Dalam 7 hari terakhir, AAVE secara keseluruhan menunjukkan pola: berosilasi terlebih dahulu lalu sempat melonjak tinggi sebelum akhirnya terkoreksi turun. Pada empat hari perdagangan pertama, harga bergerak relatif sempit di kisaran 124 hingga 127. Hari kelima terjadi dorongan kuat ke atas; harga sempat menyentuh level tertinggi 131.34, dan ditutup pada 131.06, menembus kisaran konsolidasi sebelumnya. Namun pada hari keenam, setelah naik tinggi hingga 133.48, harga dengan cepat berbalik turun dan ditutup pada 128.2, membentuk ekor atas (upper wick) yang relatif panjang—ini menunjukkan tekanan jual di bagian atas cukup jelas. Hari ketujuh terus melemah sedikit, dengan penutupan di 127.05, menandakan momentum jangka pendek mulai melemah.

Saat ini, resistance kunci berada di rentang 131.0 hingga 133.5; area ini merupakan zona kumpulan puncak pada dua hari sebelumnya. Support kunci ada di rentang 126.0 hingga 126.5. Jika level ini tembus, harga berpotensi melakukan pullback ke sekitar 124.0.

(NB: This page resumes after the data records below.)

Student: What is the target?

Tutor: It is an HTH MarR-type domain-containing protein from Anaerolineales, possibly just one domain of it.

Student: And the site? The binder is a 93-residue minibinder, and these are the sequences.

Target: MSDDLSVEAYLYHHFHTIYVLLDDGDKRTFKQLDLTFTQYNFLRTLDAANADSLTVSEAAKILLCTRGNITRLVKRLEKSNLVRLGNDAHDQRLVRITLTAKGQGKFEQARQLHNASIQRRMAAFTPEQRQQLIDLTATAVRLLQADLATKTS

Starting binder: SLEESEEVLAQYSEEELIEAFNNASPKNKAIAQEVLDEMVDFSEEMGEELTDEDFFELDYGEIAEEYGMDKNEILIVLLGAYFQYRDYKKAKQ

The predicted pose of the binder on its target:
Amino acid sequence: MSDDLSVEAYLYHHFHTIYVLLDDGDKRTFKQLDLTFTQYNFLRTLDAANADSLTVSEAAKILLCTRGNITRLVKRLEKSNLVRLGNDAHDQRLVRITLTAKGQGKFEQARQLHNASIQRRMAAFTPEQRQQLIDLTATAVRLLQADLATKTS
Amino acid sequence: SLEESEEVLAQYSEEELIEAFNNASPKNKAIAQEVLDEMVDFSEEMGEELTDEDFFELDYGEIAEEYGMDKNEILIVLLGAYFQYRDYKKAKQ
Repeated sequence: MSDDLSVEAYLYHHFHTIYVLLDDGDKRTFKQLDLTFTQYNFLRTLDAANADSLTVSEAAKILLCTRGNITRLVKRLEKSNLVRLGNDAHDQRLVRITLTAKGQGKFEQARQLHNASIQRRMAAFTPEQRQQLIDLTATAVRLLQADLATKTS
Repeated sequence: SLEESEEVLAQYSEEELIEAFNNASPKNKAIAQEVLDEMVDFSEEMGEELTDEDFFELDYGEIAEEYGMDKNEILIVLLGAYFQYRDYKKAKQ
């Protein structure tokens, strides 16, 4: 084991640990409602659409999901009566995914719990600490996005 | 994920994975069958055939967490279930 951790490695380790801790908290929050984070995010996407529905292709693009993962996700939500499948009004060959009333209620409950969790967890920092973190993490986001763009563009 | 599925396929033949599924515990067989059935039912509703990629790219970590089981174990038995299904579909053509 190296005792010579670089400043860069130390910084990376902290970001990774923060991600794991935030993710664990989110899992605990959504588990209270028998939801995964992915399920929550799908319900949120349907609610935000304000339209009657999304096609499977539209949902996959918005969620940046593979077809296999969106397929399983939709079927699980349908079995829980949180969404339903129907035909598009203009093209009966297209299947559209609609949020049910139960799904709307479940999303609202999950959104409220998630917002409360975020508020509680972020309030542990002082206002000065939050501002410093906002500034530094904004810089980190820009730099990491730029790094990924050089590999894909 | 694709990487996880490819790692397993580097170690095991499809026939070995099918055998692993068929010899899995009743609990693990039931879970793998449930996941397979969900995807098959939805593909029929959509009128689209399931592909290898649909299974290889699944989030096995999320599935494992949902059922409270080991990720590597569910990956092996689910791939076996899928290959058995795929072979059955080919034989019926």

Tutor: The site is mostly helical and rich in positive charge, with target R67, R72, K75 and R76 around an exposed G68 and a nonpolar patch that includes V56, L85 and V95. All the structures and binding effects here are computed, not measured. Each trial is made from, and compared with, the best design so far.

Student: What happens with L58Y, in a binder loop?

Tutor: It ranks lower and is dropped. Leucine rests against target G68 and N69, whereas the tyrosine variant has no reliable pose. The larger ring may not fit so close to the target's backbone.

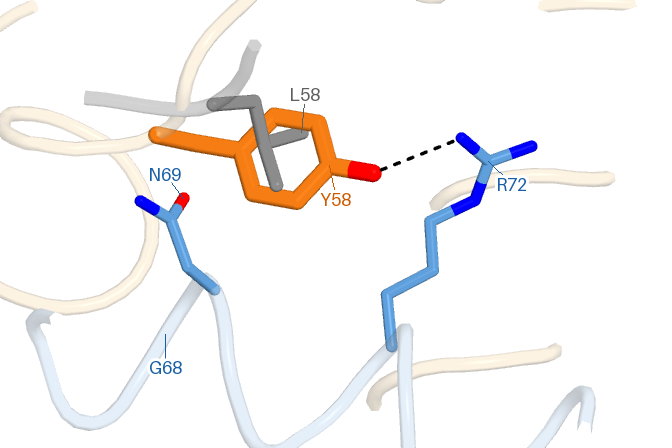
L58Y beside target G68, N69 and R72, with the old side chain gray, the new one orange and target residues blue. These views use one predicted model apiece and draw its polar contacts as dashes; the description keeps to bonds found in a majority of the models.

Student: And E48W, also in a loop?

🎯 Saran Operasional Spesifik

Saat ini masih berada pada fase penyesuaian setelah lonjakan lalu koreksi, sehingga arah belum sepenuhnya jelas. Disarankan untuk lebih banyak menunggu (wait and see), terutama hingga harga memberikan sinyal reaksi yang jelas di dekat support atau resistance sebelum masuk dengan posisi kecil. Jika harga memantul dan menghadapi tekanan di zona resistance, Anda dapat mempertimbangkan short dengan posisi kecil; jika harga bertahan di area support dan muncul candle bullish (sinar hijau/yang menguat), Anda dapat mempertimbangkan long dengan posisi kecil.

📍 Titik Referensi

🔹 Zona untuk short: 131.0 hingga 133.0
🔹 Target take profit: TP1 128.5 / TP2 126.5
🔹 Posisi stop loss: SL 134.2

🔹 Zona untuk long: 126.0 hingga 126.8
🔹 Target take profit: TP1 129.5 / TP2 131.5
🔹 Posisi stop loss: SL 124.5

⏳ Keberlakuan Waktu Level

🔹 Strategi trading dan level rekomendasi ini didasarkan pada analisis time frame harian (daily) dan diperkirakan masih berlaku selama 24 jam ke depan.

⚠️ Peringatan Manajemen Risiko

Batasi ukuran posisi per transaksi pada maksimal 2% dari total dana. Setelah terjadi penembusan (baik turun maupun naik) pada level kunci, lakukan stop loss secara disiplin; jangan menahan posisi (carry) dengan harapan harga berbalik.